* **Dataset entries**
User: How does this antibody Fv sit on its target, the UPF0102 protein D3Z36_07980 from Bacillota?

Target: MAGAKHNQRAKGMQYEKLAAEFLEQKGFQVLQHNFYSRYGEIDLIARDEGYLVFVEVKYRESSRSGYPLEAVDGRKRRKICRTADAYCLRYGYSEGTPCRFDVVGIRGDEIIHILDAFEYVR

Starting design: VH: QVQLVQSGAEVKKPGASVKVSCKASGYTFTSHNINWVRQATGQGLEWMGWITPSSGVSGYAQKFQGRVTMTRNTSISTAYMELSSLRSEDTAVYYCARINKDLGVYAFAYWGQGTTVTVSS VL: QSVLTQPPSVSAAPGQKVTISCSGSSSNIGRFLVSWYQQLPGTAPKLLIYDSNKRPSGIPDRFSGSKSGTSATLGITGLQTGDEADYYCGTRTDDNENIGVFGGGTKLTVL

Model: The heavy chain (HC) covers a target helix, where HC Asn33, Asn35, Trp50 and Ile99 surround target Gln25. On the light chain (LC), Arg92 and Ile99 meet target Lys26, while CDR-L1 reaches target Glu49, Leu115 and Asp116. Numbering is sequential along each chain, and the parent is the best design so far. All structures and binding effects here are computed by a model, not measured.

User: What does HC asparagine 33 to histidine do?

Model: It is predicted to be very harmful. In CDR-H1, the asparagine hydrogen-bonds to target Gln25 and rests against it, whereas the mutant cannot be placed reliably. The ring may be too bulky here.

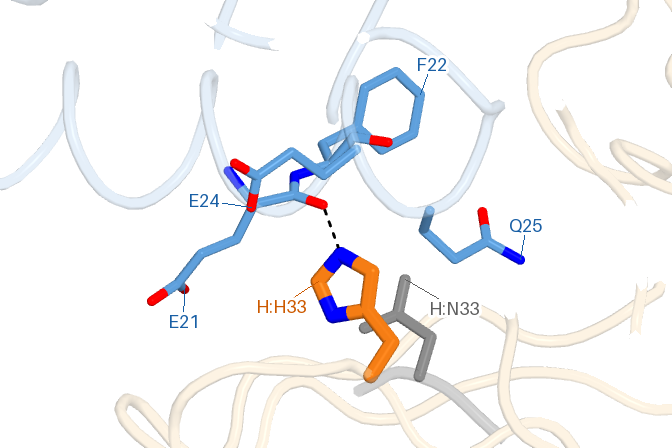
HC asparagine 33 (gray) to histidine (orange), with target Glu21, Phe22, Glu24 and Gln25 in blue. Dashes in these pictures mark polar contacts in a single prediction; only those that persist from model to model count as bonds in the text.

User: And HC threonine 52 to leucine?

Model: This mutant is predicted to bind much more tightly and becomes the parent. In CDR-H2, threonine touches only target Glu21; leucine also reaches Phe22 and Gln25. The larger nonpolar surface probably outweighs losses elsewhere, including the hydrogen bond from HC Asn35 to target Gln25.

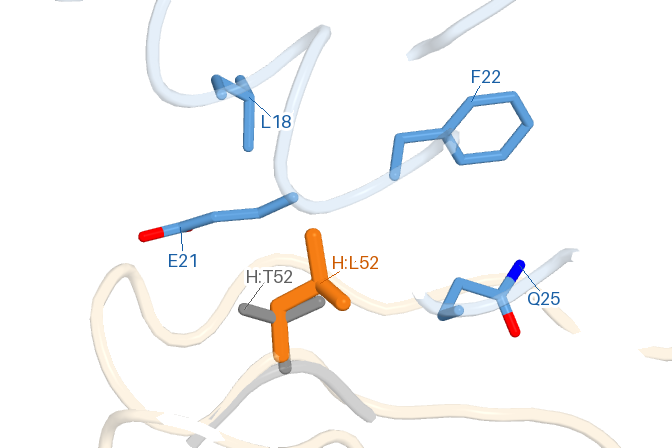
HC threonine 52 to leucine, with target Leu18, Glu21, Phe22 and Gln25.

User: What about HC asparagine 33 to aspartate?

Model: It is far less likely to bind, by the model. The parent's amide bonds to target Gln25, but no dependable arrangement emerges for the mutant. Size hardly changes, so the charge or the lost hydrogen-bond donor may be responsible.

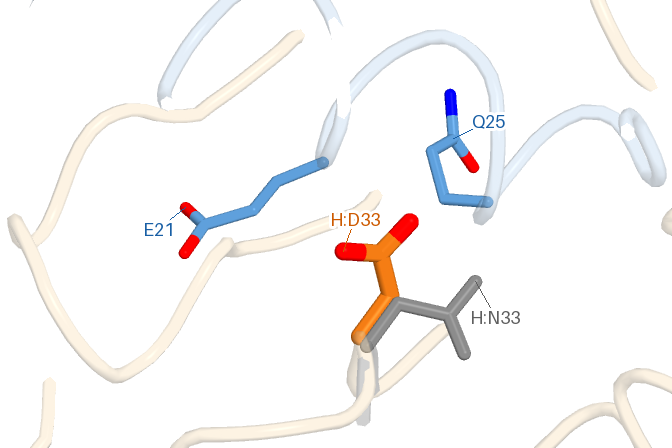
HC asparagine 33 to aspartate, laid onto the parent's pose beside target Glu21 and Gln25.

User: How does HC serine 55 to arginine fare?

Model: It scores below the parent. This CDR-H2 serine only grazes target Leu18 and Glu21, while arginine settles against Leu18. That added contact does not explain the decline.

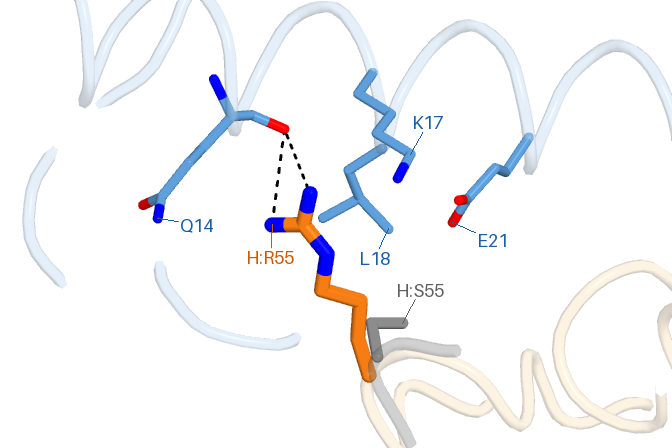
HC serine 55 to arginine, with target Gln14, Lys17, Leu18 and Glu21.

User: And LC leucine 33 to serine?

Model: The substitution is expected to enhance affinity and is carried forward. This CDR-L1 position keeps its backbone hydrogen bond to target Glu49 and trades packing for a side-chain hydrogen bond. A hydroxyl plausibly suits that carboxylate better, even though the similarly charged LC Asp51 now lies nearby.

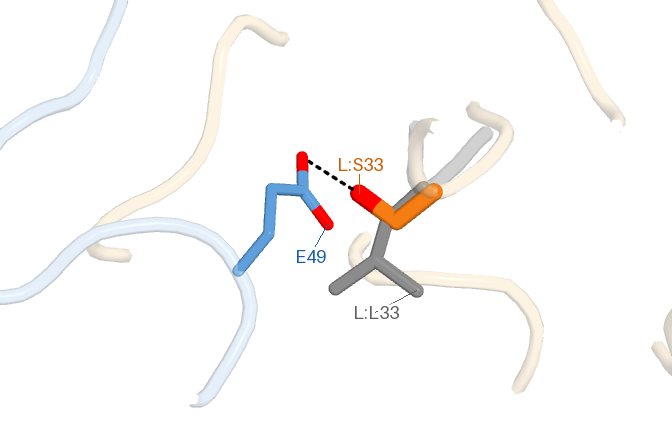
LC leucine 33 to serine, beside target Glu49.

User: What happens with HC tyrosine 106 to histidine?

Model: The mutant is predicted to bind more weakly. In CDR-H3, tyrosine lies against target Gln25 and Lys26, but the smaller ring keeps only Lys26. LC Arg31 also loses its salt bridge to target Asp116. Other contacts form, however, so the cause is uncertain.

* **Required action**
Could you write out again, exactly, the lines from the line containing "Model: It scores" through the last line of the records above? Leave out the pictures.

* **Reply to the task**
Model: It scores below the parent. This CDR-H2 serine only grazes target Leu18 and Glu21, while arginine settles against Leu18. That added contact does not explain the decline.

HC serine 55 to arginine, with target Gln14, Lys17, Leu18 and Glu21.

User: And LC leucine 33 to serine?

Model: The substitution is expected to enhance affinity and is carried forward. This CDR-L1 position keeps its backbone hydrogen bond to target Glu49 and trades packing for a side-chain hydrogen bond. A hydroxyl plausibly suits that carboxylate better, even though the similarly charged LC Asp51 now lies nearby.

LC leucine 33 to serine, beside target Glu49.

User: What happens with HC tyrosine 106 to histidine?

Model: The mutant is predicted to bind more weakly. In CDR-H3, tyrosine lies against target Gln25 and Lys26, but the smaller ring keeps only Lys26. LC Arg31 also loses its salt bridge to target Asp116. Other contacts form, however, so the cause is uncertain.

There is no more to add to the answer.